Even as the Internet age ushers in new giants such as Amazon into the top 10 of the Fortune 500, some familiar faces have stood the test of time.

Fifty-four companies have weathered economic busts, disruption from newer players, and methodological changes on Fortune’s end in calculating the list to appear in every Fortune 500 since 1955.

In this year’s list, these companies accounted for nearly $2.1 trillion in revenue, or 16% of the Fortune 500’s $12.8 trillion in revenue—surviving and even thriving by selling products needed regardless of era. That includes food and beverage sold by firms such as Pepsi and Kellogg, or aerospace and defense firms such as Boeing.

Other firms with extreme longevity may seem less obvious. Consider Motorola Solutions, a spin-off of a company known for making cellphones. Such a product would have been bizarrely out of place in 1955. Though explaining the company’s endurance on the list doesn’t require time travel. Like some other companies that have made it all 64 years on the Fortune 500, Motorola Solutions’ predecessor has gone through spin-offs and rebrandings. Once upon a time, the company was part of a firm known as Galvin Manufacturing Corporation, a car-radio maker founded in 1928.

And while companies have come and gone on the Fortune 500 through its 60-plus years, the largest of the large have continued to endure. Since 1955, just three companies have taken No. 1 on the Fortune 500: Carmaker General Motors, oil and gas giant Exxon Mobil, and finally, today’s king, Walmart.

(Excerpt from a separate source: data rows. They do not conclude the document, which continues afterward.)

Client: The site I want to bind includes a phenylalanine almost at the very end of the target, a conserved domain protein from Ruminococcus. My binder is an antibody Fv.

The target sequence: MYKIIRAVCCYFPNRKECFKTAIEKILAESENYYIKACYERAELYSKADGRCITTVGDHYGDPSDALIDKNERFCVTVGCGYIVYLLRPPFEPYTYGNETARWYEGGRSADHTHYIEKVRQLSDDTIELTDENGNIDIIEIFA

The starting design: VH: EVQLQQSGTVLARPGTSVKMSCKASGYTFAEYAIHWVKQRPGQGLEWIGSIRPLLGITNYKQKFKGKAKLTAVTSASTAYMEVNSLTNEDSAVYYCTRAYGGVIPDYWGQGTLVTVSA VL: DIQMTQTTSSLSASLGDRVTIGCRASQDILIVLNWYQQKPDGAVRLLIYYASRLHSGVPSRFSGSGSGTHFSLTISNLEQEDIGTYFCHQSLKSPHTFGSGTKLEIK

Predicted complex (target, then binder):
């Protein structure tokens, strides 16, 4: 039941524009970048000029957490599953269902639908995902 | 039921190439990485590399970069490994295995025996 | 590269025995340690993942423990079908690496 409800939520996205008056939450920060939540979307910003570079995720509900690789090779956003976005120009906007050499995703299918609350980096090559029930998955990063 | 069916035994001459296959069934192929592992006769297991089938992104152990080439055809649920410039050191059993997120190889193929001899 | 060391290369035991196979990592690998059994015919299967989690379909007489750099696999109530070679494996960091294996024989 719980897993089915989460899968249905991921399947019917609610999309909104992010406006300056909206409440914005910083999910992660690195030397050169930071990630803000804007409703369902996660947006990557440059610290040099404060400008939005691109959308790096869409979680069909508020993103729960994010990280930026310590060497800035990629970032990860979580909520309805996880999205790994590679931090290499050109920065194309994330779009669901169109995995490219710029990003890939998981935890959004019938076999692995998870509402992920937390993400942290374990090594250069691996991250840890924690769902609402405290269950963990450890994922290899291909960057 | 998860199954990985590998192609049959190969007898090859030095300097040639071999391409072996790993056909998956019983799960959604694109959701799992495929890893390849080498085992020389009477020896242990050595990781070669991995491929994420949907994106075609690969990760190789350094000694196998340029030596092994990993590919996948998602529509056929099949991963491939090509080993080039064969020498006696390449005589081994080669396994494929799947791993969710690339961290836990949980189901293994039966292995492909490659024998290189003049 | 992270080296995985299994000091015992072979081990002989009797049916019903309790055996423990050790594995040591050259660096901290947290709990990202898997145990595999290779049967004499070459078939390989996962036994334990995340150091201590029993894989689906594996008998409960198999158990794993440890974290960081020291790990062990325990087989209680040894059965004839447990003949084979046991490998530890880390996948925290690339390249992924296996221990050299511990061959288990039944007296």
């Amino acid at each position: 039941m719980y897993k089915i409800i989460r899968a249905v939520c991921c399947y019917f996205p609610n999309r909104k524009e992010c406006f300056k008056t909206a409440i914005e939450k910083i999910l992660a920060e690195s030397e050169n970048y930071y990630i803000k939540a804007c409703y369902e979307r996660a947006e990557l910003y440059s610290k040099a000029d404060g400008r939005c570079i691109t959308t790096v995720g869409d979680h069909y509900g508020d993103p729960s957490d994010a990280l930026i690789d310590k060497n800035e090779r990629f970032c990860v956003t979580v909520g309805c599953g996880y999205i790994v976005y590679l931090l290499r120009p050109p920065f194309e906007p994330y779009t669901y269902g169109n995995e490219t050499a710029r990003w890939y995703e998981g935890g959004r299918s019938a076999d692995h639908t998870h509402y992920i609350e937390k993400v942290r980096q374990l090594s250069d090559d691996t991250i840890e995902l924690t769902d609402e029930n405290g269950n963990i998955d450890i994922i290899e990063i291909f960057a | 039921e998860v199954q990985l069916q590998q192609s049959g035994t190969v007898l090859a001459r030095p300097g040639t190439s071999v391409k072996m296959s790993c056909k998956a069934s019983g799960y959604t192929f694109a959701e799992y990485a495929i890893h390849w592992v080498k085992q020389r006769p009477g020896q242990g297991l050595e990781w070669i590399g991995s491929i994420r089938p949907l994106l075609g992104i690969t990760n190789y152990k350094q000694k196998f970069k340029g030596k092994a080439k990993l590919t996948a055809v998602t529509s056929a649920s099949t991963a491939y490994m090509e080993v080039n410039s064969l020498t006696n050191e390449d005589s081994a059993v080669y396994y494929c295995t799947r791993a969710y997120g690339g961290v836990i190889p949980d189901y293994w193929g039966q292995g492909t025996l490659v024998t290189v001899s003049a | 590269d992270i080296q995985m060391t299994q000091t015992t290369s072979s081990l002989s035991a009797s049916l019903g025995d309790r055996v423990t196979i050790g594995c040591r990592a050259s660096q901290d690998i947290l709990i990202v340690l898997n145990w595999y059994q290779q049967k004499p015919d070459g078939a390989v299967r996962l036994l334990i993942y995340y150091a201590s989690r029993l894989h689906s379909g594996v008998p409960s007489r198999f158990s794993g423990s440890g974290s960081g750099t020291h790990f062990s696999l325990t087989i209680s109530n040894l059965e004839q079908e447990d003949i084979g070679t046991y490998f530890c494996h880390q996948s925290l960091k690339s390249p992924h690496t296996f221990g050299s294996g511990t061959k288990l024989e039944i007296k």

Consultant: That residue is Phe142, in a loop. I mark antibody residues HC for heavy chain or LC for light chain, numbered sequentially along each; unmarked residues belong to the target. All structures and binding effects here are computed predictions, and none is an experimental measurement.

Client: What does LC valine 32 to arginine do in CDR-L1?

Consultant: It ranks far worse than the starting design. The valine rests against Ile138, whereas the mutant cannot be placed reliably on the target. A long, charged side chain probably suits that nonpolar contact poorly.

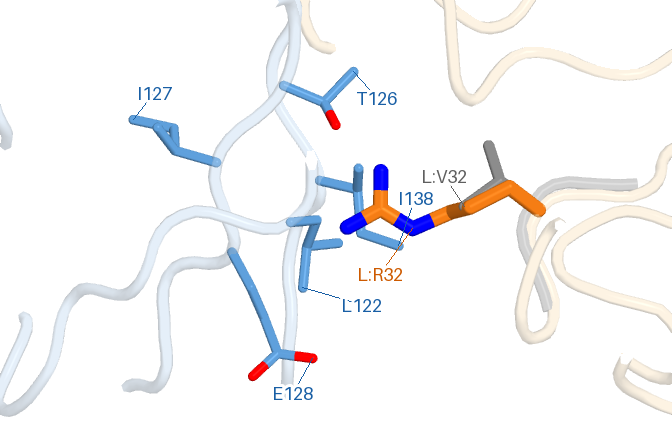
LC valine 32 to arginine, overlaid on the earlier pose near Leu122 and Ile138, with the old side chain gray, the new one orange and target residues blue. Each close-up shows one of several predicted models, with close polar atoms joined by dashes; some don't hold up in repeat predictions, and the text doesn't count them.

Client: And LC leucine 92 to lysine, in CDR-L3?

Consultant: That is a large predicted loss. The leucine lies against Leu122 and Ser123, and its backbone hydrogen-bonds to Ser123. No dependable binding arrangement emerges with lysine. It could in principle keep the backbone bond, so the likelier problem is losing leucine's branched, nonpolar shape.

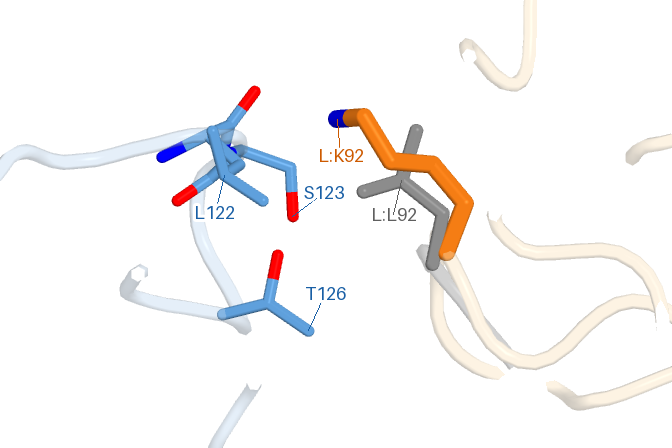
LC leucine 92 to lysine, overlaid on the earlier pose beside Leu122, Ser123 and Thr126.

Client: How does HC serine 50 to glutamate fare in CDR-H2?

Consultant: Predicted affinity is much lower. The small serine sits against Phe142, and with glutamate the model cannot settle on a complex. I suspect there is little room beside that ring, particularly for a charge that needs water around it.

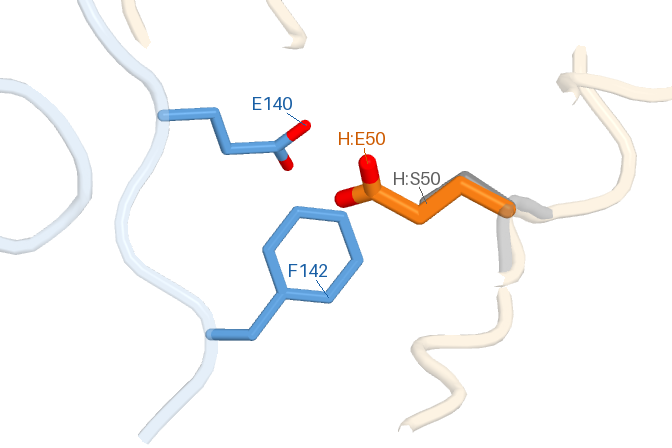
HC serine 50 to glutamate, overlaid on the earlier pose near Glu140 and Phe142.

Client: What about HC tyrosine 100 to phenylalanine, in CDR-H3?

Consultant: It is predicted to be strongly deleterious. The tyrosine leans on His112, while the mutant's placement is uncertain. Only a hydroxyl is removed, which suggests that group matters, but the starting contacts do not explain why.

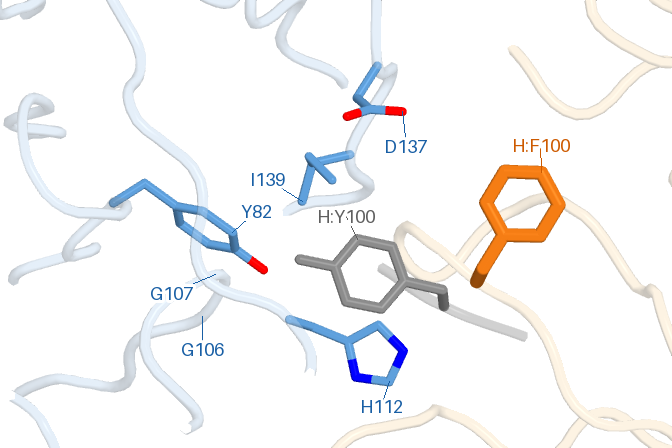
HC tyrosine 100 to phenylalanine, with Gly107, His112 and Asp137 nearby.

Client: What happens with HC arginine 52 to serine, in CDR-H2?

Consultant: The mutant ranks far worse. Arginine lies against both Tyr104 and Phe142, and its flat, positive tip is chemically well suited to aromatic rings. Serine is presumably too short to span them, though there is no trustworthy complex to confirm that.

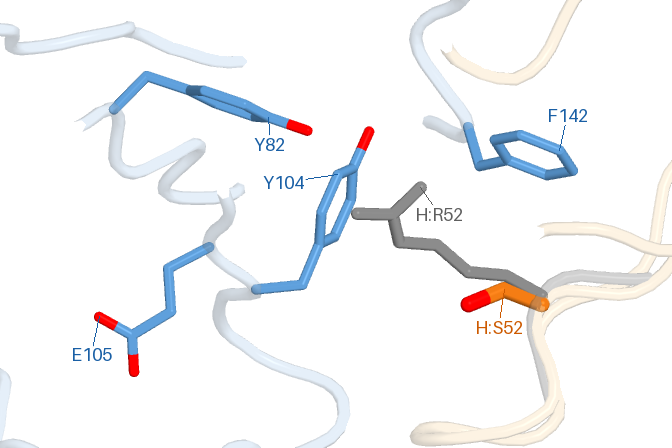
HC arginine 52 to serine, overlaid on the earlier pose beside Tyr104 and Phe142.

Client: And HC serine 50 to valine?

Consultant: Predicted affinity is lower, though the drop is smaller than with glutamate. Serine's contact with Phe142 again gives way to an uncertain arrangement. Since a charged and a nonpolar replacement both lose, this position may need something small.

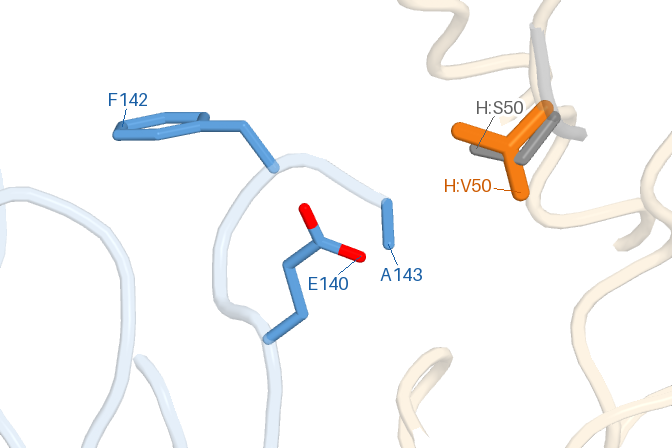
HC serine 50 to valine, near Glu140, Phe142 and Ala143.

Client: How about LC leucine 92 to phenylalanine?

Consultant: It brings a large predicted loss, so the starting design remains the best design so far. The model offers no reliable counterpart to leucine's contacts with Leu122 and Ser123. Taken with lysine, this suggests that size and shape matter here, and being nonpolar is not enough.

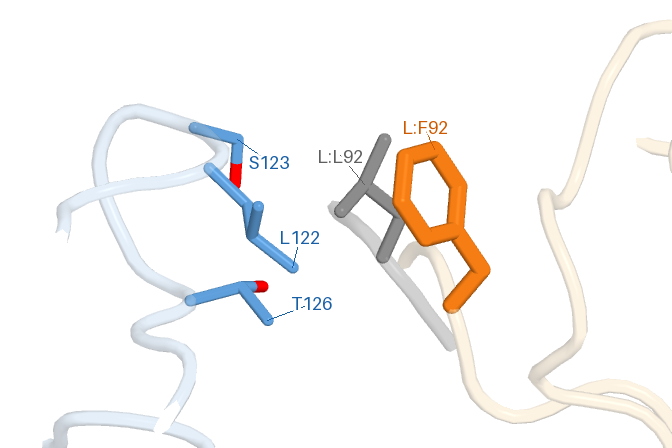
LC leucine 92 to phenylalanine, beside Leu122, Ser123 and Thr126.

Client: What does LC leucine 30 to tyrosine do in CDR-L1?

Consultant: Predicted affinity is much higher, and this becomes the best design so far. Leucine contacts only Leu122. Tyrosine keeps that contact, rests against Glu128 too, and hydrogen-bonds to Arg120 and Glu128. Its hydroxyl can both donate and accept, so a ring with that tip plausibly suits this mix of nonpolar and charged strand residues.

Even today, all three firms remain in the top three even as they face impending threats. GM and Exxon for instance both face the rise of electric cars from companies such as Tesla. Walmart, which upended GM and Exxon with its revolutionary one-stop shop of cheap goods for the first time in 2002, is now facing a coup from e-commerce titan Amazon.

Tesla gained about 123 spots on the Fortune 500 this year, now resting at 260. Amazon on the other hand has been steadily climbing the ranks, breaching top 10 for the first time on the back of 2017’s revenue. But the steady shuffle of these three giants suggests that despite tech’s ever-growing presence—toppling the king of the list will not be as easy as it seems.

So, could tech firms one day become No. 1 on the Fortune 500? Investors certainly seem to think there’s a good chance. While Walmart is the largest firm by revenue, investors deem iPhone maker Apple a far more valuable company, worth above $900 billion versus Walmart’s $241.6 billion. Amazon, a more direct comparison with the brick-and-mortar retailer, is valued at $763.8 billion.